An FDA advisory panel recommended fenofibric acid (Trilipix, Abbott) still be marketed for use but voted unanimously that Abbott be required to conduct a new study to determine whether a Trilipix-statin combination reduces heart attacks.

An FDA advisory panel recommended fenofibric acid (Trilipix, Abbott) still be marketed for use but voted unanimously that Abbott be required to conduct a new study to determine whether a Trilipix-statin combination reduces heart attacks.

Trilipix is a fibrate drug approved by FDA in 2008 to lower LDL cholesterol and triglycerides and increase HDL cholesterol. The review and recommendation followed the results of a study released in March 2010 of a similar Abbott drug, TriCor, that showed that diabetic patients taking a fenobibric acid-simvastatin (Zocor) combination had as many heart attacks as those taking simvastatin alone (2.24% vs 2.41% per year, HR 0.92, P=.32).

Based on the review, 9 of 13 panelists voted that the drug's label should keep the combination as an approved use.

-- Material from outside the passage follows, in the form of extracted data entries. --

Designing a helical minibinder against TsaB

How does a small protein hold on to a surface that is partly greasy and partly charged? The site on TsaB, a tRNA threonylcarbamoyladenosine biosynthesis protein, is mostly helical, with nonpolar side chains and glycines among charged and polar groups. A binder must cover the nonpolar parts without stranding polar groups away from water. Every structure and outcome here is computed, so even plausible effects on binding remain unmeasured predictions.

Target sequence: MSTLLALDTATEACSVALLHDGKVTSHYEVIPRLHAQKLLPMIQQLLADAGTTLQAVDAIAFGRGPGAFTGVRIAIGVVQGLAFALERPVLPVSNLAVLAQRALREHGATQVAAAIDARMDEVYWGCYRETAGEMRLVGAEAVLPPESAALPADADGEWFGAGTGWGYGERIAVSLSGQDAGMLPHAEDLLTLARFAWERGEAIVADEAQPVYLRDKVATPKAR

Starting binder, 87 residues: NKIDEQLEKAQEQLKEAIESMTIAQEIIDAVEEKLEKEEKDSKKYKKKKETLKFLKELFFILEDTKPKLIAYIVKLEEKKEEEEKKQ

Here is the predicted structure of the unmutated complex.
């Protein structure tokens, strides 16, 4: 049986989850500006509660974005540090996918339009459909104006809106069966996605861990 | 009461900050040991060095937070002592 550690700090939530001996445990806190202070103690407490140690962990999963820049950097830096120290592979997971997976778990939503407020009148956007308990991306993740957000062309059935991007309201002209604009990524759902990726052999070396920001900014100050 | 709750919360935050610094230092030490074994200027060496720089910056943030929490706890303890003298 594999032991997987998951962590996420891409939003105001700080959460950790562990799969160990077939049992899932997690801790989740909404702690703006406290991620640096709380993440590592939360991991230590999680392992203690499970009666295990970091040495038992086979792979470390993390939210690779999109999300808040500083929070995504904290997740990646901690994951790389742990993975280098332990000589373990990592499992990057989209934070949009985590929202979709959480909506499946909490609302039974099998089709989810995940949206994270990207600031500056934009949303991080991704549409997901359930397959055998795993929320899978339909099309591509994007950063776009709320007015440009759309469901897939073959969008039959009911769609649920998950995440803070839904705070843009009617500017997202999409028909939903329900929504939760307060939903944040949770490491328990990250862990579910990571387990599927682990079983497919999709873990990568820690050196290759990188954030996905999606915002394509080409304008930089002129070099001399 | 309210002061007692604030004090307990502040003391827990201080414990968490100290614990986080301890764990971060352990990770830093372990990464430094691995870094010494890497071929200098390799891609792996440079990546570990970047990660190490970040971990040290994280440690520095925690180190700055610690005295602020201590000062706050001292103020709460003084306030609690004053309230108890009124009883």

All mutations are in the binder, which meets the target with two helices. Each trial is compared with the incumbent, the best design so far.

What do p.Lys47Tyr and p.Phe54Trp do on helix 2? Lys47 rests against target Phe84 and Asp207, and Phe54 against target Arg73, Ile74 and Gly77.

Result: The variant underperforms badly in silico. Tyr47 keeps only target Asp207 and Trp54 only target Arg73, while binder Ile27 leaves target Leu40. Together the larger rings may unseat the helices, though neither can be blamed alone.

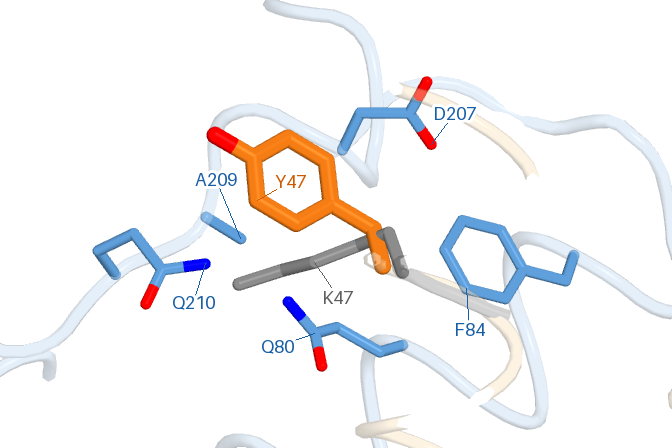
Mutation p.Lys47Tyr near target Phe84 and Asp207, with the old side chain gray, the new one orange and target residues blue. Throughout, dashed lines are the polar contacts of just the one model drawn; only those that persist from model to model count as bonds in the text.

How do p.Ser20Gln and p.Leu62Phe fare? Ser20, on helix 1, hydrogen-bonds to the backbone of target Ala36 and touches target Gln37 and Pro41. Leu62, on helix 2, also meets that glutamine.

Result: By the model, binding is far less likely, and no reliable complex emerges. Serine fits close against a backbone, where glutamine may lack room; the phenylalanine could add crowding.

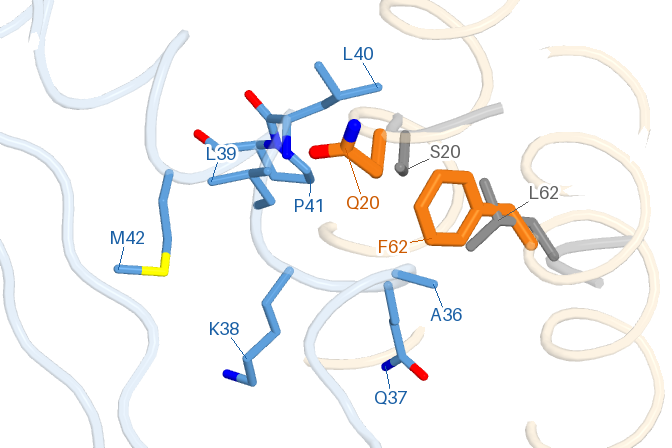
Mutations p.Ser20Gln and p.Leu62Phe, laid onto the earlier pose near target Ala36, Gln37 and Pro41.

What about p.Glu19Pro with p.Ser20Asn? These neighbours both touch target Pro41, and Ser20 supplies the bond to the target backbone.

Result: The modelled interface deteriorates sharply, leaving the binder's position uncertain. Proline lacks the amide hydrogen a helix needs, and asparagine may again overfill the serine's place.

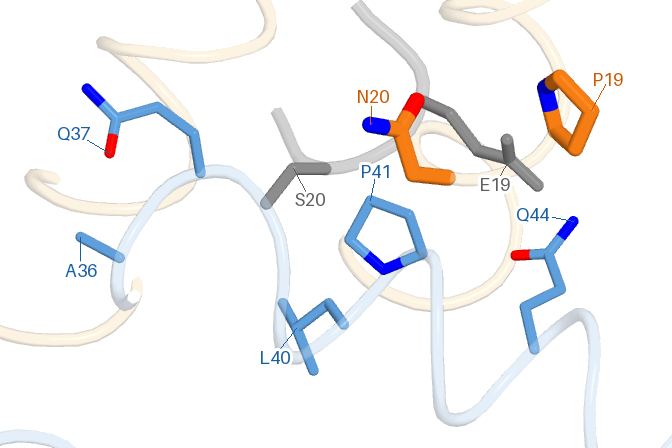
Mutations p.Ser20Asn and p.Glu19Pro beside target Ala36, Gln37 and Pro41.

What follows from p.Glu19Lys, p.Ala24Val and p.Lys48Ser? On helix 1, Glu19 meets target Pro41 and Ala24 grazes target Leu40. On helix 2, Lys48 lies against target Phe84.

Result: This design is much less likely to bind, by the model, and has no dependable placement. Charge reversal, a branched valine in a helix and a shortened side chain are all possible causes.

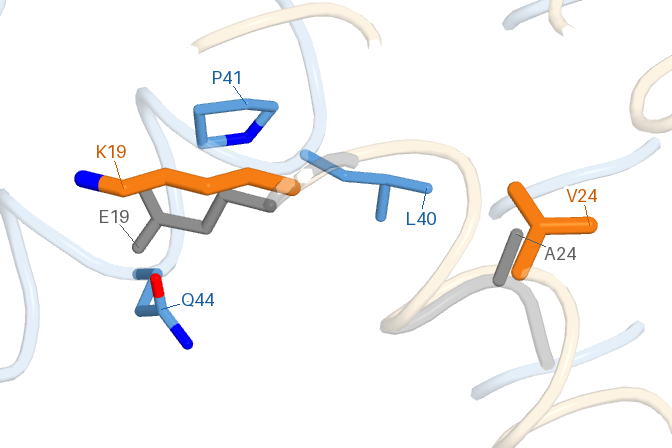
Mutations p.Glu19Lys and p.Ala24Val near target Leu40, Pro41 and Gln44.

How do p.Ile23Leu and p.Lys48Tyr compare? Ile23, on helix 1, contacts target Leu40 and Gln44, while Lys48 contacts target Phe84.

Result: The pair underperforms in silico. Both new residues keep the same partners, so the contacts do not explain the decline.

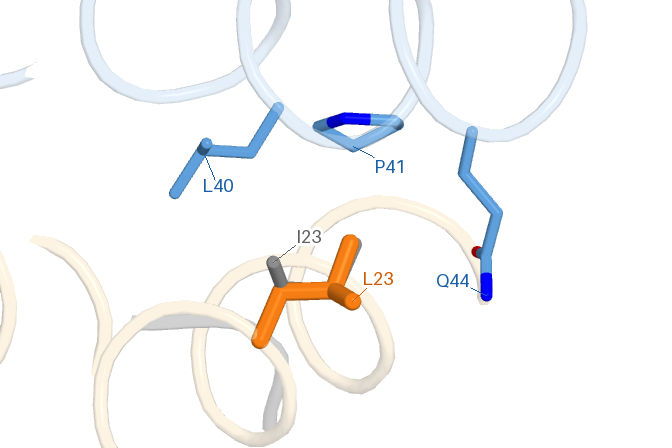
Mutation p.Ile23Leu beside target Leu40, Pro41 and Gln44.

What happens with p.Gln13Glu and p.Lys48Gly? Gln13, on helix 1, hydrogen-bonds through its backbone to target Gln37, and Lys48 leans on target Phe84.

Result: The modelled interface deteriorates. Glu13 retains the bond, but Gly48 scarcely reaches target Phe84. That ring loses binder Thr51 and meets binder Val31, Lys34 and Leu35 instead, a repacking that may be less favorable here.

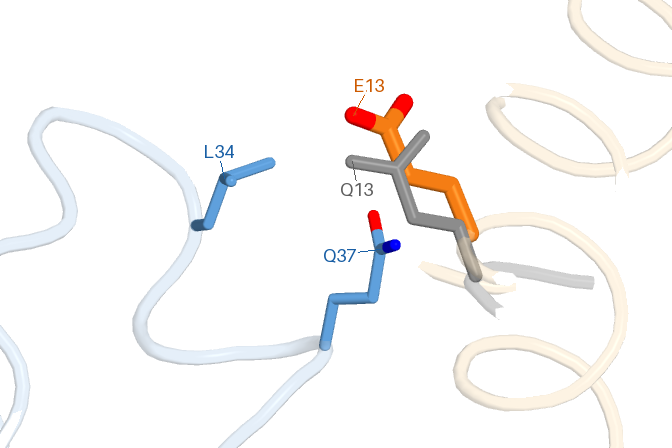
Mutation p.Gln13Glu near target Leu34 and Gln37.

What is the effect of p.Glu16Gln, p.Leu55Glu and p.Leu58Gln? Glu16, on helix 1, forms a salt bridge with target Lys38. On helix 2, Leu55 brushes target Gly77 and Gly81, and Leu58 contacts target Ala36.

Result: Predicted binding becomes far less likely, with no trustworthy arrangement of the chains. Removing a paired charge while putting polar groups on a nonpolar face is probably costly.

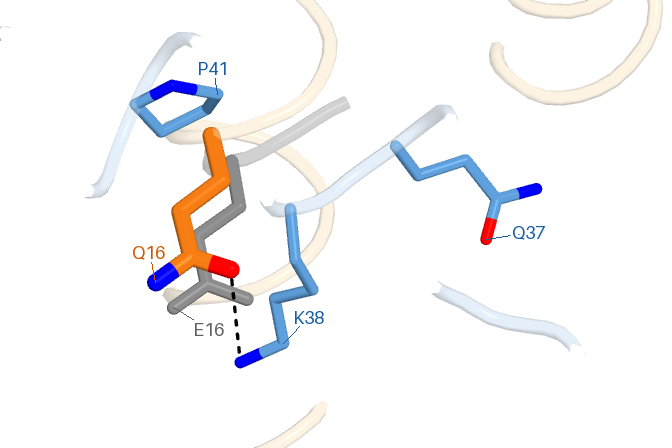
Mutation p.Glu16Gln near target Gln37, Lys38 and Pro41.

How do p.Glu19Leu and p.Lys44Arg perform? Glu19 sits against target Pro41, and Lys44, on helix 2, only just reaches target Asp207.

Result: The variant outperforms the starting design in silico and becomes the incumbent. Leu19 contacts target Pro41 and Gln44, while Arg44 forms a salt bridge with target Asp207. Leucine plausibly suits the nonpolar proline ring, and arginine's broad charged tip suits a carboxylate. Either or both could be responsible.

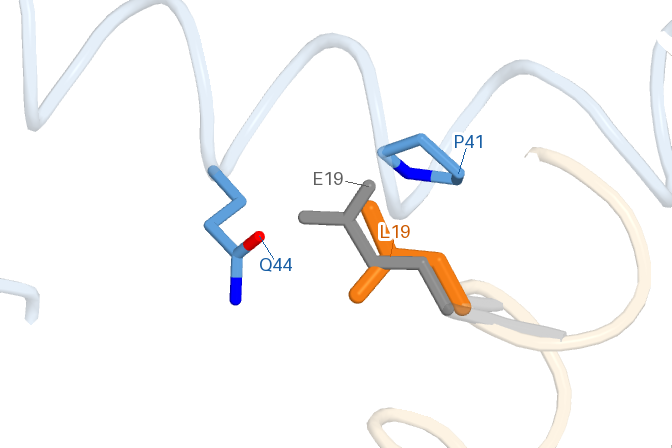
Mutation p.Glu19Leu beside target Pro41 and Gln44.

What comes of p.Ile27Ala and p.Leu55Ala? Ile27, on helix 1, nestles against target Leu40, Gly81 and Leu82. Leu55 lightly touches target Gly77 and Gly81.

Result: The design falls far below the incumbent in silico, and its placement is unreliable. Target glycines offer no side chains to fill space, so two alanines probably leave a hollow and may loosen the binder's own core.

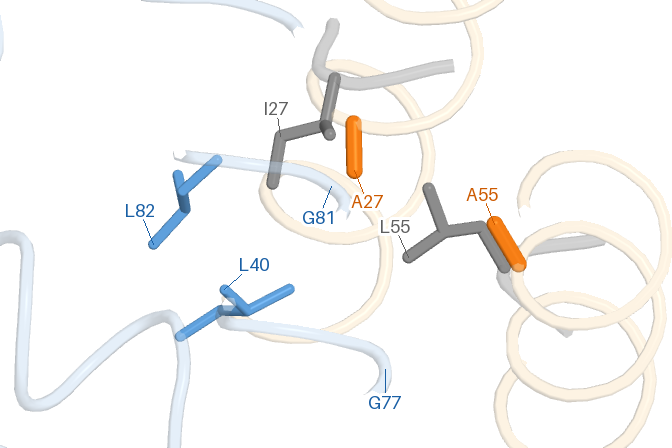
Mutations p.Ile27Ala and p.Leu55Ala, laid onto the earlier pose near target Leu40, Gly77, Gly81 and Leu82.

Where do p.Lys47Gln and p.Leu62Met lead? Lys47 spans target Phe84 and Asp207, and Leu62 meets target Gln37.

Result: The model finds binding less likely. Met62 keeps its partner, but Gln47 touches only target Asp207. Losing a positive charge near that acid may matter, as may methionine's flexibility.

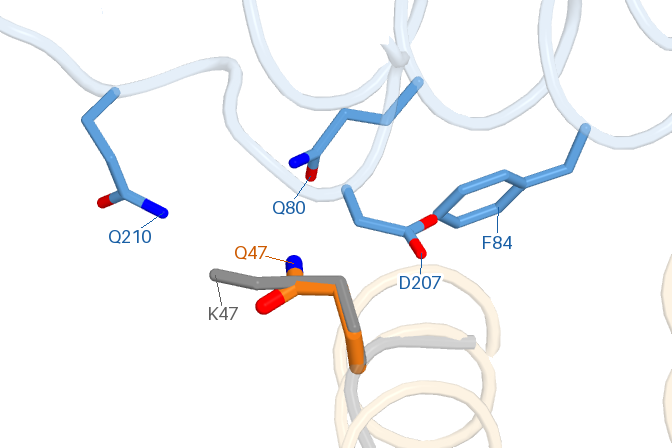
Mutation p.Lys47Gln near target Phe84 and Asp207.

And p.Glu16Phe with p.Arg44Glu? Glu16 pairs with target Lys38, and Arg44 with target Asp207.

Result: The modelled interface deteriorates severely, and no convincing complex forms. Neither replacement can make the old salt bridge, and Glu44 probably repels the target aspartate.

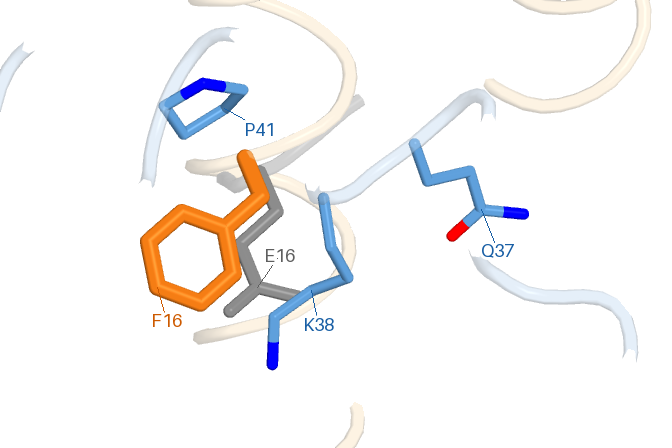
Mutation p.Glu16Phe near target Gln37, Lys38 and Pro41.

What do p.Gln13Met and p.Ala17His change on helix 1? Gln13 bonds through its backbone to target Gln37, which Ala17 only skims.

Six voted that the label should be updated; while 3 said the label did not need to change.

On the requirement to conduct a new study, Wells Fargo Analyst Larry Biegelsen was quoted in a recent Associated Press article, stating that, if required, it could cost Abbott $100 million to conduct and would be a "modest negative,” and that a change in the drug's label would have virtually no effect on the company’s results.